My friend Jay died for no other reason than that he failed to stop at a red light on Wolven Boulevard a little after midnight in the Michigan countryside. Perhaps if he had been driving his van the person who hit him might have seen him breaking the rules again, might have been able to swerve to avoid him. As it was he was a significantly less visible astride his moped, which had escorted generations of his family around the country, which Jay loved like a baby, and which met its end as a heap of miscellaneous bits and pieces on the side of the road.
Jay’s death did not suit any of his friends. Not a single individual amongst his inner circle could identify him or herself as “God-fearing.” Only a week prior to his passing, Jay himself had berated our friend Matt for what he considered to be the unforgivably childish offense of believing in souls. We lived in a small, conservative, predominately Christian town, and we were adolescently proud to call ourselves atheists.

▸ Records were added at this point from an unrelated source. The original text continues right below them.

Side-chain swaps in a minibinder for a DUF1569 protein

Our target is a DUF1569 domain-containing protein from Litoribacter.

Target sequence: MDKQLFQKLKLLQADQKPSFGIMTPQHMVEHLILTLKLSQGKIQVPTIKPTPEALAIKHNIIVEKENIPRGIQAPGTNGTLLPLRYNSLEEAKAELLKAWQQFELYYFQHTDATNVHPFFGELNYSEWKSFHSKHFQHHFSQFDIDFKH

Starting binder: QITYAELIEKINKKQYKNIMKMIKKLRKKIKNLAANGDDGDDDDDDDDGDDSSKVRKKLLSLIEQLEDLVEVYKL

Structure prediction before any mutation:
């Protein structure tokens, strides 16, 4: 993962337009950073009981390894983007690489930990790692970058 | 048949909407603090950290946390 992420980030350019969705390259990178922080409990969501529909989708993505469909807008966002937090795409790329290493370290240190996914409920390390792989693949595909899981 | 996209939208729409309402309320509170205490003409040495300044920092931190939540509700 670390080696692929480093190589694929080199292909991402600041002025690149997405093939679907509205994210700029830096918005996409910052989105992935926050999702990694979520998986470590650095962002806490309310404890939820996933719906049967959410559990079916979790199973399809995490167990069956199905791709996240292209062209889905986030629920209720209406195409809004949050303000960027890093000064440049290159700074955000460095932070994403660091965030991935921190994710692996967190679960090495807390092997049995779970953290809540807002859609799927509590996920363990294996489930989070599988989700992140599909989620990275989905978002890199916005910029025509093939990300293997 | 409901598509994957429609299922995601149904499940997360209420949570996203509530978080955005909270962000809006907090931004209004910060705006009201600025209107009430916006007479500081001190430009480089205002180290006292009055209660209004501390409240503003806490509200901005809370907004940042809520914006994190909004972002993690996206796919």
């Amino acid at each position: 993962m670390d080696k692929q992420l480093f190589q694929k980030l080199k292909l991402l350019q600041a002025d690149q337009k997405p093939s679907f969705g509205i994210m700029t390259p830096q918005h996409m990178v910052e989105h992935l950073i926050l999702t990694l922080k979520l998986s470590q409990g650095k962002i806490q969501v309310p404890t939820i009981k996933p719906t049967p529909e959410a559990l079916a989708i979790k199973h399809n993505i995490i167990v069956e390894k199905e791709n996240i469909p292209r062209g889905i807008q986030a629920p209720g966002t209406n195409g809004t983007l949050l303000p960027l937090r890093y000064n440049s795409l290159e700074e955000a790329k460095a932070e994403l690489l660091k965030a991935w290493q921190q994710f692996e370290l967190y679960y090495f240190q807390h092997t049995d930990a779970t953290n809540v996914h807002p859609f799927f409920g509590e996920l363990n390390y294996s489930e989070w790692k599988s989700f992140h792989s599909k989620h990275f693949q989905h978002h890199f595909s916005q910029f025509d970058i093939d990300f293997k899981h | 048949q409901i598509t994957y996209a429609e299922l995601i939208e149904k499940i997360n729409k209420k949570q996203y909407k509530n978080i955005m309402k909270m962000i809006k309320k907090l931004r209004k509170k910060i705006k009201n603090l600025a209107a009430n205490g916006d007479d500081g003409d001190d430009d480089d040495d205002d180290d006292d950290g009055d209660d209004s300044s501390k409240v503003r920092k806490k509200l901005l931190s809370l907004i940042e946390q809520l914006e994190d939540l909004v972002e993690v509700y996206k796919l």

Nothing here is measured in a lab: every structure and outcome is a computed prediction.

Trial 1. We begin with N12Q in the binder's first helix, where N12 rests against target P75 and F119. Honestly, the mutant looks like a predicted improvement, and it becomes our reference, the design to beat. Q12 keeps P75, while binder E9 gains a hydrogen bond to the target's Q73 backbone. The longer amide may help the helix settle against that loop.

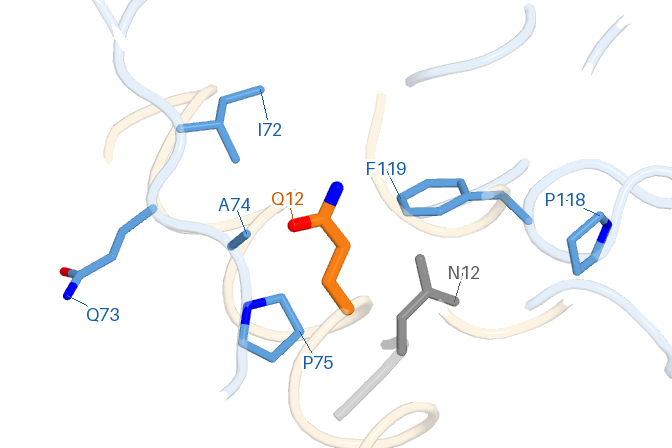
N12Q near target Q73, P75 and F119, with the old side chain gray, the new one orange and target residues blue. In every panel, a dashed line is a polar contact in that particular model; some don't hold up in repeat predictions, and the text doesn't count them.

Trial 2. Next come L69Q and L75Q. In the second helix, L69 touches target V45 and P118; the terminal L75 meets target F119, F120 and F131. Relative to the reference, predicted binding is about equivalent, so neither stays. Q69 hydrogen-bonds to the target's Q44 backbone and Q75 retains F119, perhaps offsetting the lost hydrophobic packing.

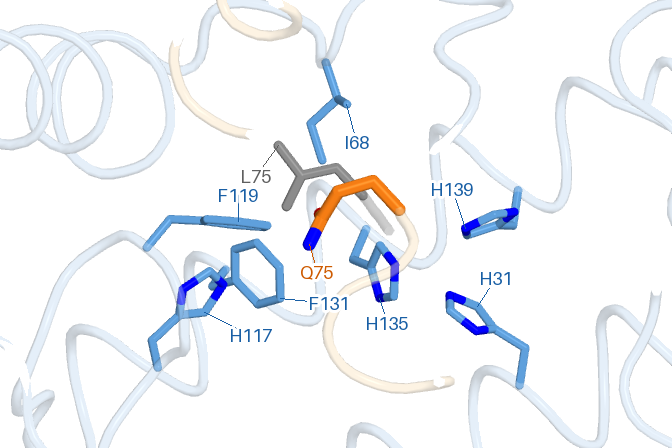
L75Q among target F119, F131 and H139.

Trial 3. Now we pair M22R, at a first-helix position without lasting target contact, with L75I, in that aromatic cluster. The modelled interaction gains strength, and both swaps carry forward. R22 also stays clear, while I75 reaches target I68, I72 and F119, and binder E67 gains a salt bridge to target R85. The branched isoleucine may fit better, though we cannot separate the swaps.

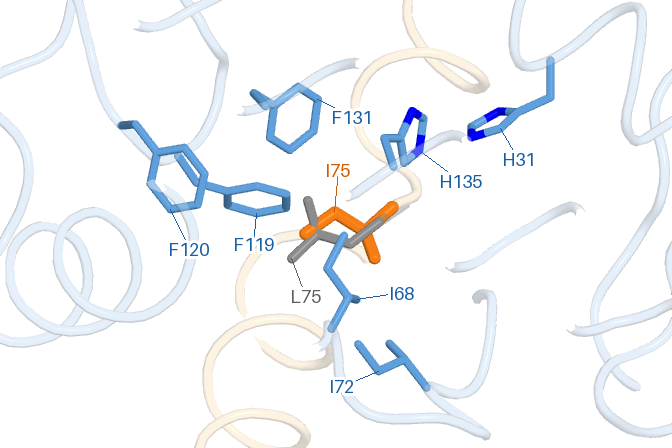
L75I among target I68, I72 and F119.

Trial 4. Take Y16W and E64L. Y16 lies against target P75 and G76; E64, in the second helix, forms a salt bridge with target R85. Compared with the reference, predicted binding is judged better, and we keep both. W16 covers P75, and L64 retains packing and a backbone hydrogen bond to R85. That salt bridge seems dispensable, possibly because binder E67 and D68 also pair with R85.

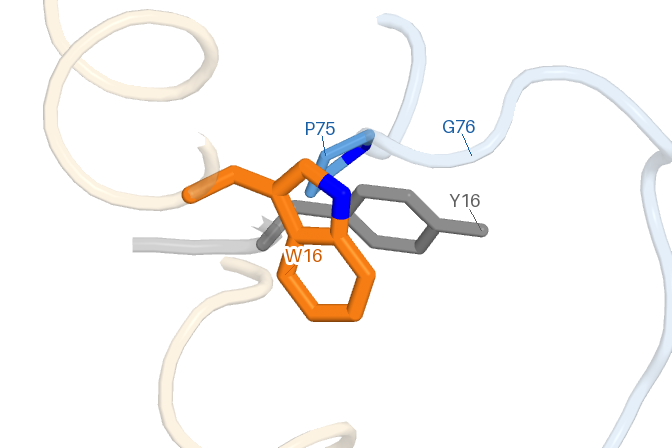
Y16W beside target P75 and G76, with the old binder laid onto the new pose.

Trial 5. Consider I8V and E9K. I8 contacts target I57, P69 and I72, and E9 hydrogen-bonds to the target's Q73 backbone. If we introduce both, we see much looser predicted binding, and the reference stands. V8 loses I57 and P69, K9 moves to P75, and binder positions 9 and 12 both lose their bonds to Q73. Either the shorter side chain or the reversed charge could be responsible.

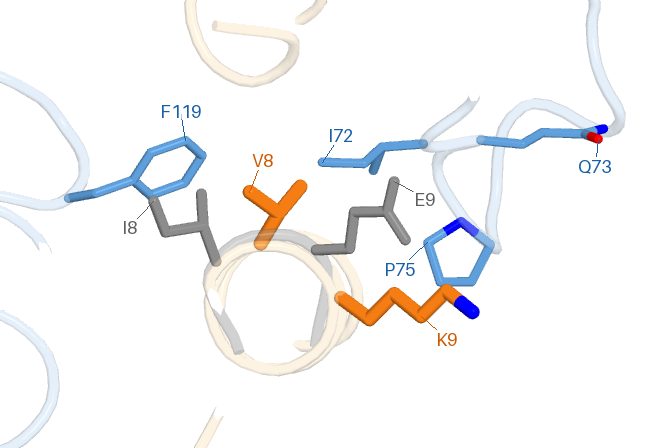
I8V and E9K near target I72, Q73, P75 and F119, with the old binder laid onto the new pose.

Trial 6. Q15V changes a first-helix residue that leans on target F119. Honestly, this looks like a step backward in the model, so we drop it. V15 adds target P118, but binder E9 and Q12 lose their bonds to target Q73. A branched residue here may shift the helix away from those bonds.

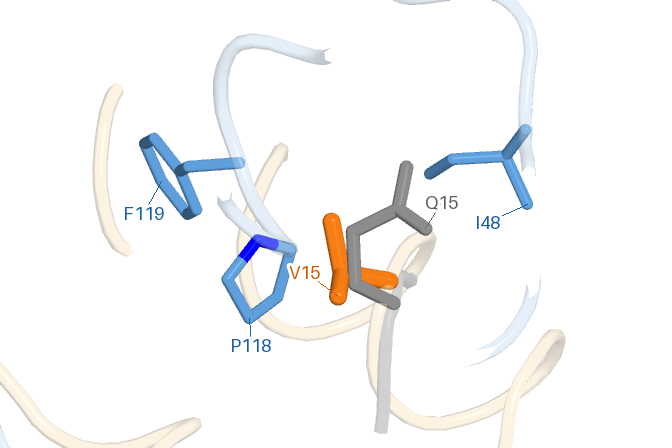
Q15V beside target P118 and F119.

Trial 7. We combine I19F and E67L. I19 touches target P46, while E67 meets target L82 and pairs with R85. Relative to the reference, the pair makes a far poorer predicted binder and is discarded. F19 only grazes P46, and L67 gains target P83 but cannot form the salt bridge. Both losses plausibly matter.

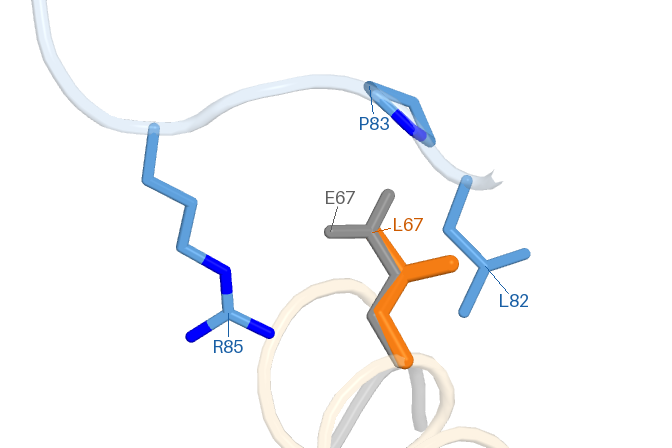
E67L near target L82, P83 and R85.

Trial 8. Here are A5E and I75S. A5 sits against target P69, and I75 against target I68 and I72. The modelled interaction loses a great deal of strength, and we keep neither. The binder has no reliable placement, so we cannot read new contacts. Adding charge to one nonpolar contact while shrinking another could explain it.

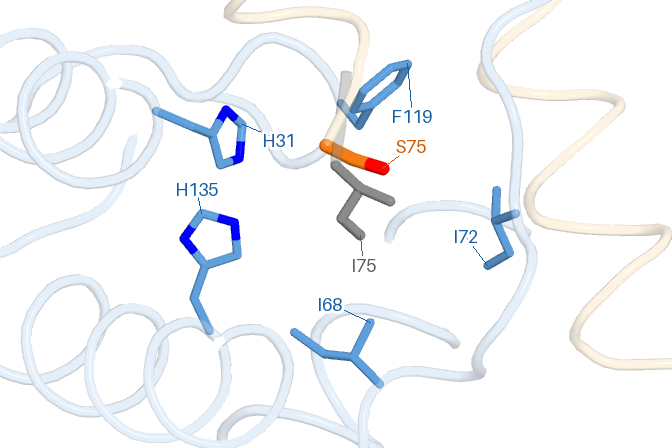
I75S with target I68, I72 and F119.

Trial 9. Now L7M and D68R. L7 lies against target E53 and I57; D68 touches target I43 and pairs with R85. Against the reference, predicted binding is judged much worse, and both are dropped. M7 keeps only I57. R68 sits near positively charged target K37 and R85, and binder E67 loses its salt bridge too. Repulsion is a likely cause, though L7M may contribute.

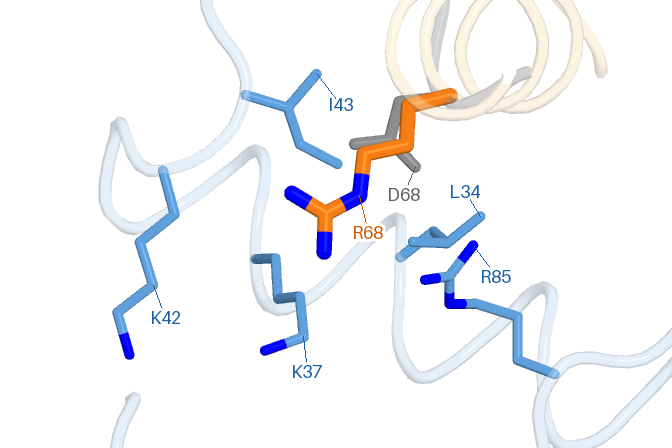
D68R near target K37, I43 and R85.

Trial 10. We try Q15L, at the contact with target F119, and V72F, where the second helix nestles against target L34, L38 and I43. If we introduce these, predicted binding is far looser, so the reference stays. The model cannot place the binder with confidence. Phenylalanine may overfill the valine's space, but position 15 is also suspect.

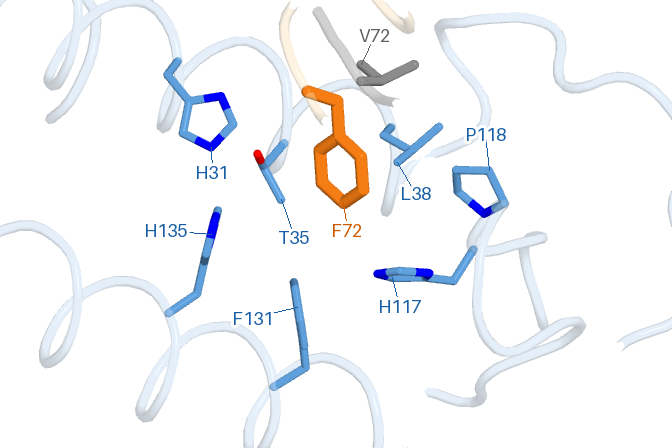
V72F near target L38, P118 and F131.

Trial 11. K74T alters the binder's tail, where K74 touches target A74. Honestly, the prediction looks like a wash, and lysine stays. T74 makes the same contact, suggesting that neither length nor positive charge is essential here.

But on the morning of July 2nd, 2008, we weren’t taking pride in our atheism; we were feeling where it left us. Personally I know now that until Jay died I didn’t have a clue about the concept of faith. My best friend is suddenly gone, disappeared, and I can hardly cope with the void. I want to believe that he is still here somehow, but there is no evidence of this to serve my sensible mindset. I want to believe that he is at least alright, that there is an afterlife taking care of him, but there’s no proof of that either.
Thus for the past few months I have struggled with my inability to forsake the atheist values I shared with Jay so that I might make peace with his death; in other words, my lack of faith. Unable to believe in God, I am not comforted to know that Jay is being taken care of, that his spirit still resides among us, or even that I have Someone to blame for taking him away. Every day I’ve had nothing. The thought was loathsome to me, until I was groping fruitlessly for my cell phone and I had a small epiphany.
Every item I touched that was not my phone was like a solution to Jay’s death I had considered that didn’t fit. I was looking and looking, but that pen was not the reason he died when he was only nineteen, those sunglasses were not an explanation for that driver coming to the intersection of Wolven and Courtland at precisely that second, and that lip balm was not a message from the great beyond letting me know that he is ok. And when I finally found my cell phone, it was to discover that I had missed a call from the library letting me know that I had a book overdue. Nothing was what I wanted or expected, but it did instill me with this belief: the death of a friend yields only countless questions, not answers. And that’s as it should be, because there couldn’t possibly be an answer tidy enough to explain the sudden absence of someone you loved so much.
A few seconds after I grappled with these big ideas I needed a hanky. But when I scrambled again in my backpack I was significantly less annoyed than usual.